Do this setup once per project.

Another way to accomplish the same setup is to specify the desired cache location directly in the call to the auth function:

library(googledrive)

# trigger auth on purpose --> store a token in the specified cache
drive_auth(cache = ".secrets")

Step 2: In all downstream use, announce the location of the cache and pre-authorize the use of a suitable token discovered there. Continuing the googledrive example:

library(googledrive)

options(
  gargle_oauth_cache = ".secrets",
  gargle_oauth_email = TRUE
)

# now use googledrive with no need for explicit auth
drive_find(n_max = 5)

Setting the option gargle_oauth_email = TRUE says that googledrive is allowed to use a token that it finds in the cache, without interacting with a user, as long as it discovers EXACTLY one matching token. This option-setting code needs to appear in each script, .Rmd, or app that needs to use this token non-interactively. Depending on the context, it might be suitable to accomplish this in a startup file, e.g. project-level .Rprofile.
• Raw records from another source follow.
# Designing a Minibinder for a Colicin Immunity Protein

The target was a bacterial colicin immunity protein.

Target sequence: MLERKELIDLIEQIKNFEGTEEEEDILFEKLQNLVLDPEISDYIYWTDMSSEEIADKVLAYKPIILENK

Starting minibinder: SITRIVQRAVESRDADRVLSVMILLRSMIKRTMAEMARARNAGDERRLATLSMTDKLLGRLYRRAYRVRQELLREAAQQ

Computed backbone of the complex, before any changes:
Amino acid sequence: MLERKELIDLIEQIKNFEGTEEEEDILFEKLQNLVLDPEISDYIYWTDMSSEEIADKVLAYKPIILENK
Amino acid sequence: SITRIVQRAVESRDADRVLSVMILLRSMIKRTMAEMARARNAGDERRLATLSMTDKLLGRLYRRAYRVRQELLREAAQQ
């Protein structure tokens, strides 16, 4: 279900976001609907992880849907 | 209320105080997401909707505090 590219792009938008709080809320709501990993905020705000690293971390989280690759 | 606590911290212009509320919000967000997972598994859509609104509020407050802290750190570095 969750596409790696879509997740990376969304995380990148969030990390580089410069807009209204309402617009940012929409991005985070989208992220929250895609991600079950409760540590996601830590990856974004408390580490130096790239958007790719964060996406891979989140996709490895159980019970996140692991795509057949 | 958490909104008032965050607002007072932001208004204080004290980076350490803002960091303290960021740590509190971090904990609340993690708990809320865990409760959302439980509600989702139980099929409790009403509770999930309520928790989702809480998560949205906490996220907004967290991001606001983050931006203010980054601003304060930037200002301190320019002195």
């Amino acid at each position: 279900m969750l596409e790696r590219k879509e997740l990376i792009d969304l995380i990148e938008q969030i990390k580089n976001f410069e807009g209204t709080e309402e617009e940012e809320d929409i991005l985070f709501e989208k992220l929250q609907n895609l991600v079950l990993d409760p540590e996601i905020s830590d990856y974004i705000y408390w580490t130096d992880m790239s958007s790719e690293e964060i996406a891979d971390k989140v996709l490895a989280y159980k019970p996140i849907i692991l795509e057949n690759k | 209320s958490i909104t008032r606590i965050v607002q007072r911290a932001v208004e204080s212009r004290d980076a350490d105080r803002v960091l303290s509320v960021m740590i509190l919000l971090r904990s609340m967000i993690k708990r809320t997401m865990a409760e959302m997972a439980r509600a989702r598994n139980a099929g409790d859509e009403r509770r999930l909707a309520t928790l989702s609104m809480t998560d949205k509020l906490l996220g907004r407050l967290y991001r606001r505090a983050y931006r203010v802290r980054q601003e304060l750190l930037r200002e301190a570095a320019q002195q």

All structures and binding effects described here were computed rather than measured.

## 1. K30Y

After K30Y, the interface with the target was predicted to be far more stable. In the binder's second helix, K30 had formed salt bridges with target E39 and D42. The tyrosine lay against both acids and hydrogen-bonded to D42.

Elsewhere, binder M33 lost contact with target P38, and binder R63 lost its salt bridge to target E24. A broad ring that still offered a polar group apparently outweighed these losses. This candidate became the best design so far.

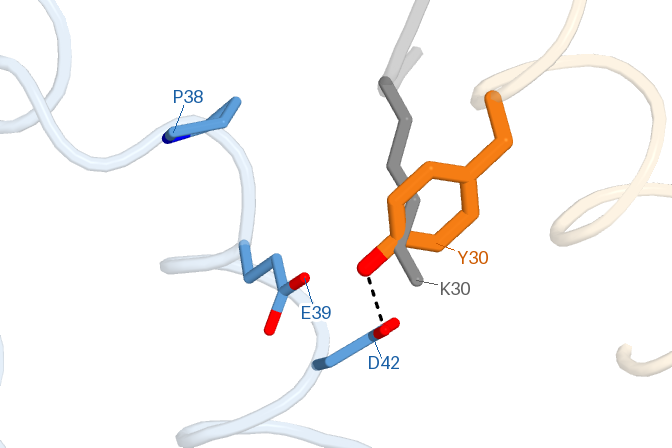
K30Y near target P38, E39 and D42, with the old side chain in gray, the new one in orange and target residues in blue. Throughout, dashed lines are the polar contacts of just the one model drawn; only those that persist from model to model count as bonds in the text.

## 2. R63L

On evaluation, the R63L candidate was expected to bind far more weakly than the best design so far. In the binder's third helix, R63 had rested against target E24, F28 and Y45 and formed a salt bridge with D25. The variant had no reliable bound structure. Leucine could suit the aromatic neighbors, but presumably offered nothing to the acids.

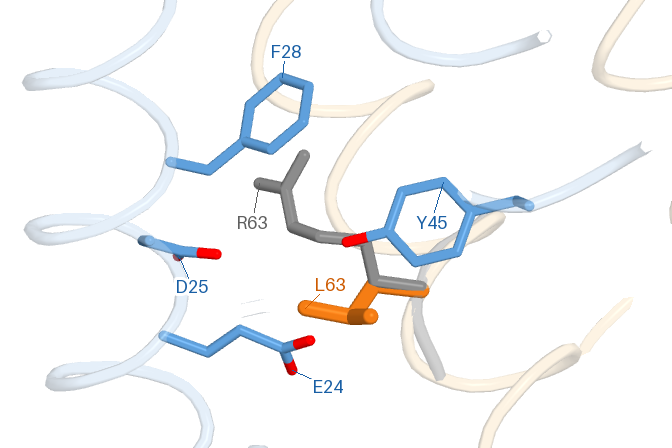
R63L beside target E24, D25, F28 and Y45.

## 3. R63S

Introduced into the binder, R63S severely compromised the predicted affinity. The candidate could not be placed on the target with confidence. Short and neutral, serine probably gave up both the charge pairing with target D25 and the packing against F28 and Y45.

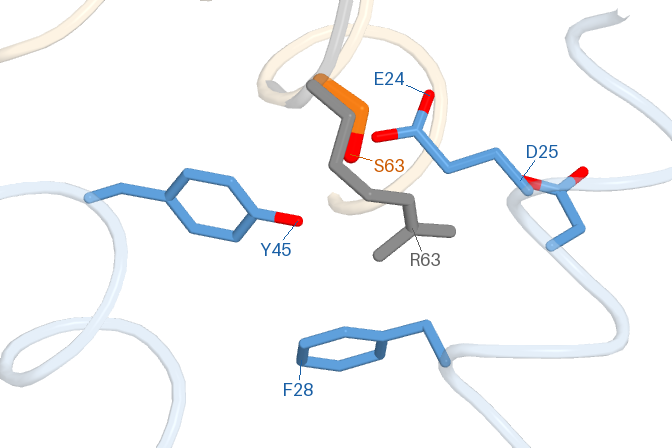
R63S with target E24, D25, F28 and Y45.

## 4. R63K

Here’s a variation where we say which token to use by explicitly specifying the associated email. This is handy if there’s a reason to have more than one token in the cache.

library(googledrive)

options(
  gargle_oauth_cache = ".secrets",
  gargle_oauth_email = "[email protected]"
)

# now use googledrive with no need for explicit auth
drive_find(n_max = 5)

Here’s another variation where we specify the necessary info directly in an auth call, instead of in options:

library(googledrive)

drive_auth(cache = ".secrets", email = TRUE)

# now use googledrive with no need for explicit auth
drive_find(n_max = 5)

Here’s one last variation that’s applicable when the local cache could contain multiple tokens:

library(googledrive)

drive_auth(cache = ".secrets", email = "[email protected]")

# now use googledrive with no need for explicit auth
drive_find(n_max = 5)

Be very intentional about paths and working directory. Personally I would use here::here(".secrets)" everywhere above, to make things more robust.

For troubleshooting purposes, you can set a gargle option to see verbose output about the execution of gargle::token_fetch():

options(gargle_verbosity = "debug")

withr-style convenience helpers also exist: with_gargle_verbosity() and local_gargle_verbosity().

For a cached token to be considered a “match”, it must match the current request with respect to user’s email, scopes, and OAuth client (client ID or key and secret). By design, these settings have very low visibility, because we usually want to use the defaults. If your token is not being discovered, consider if any of these fields might explain the mismatch.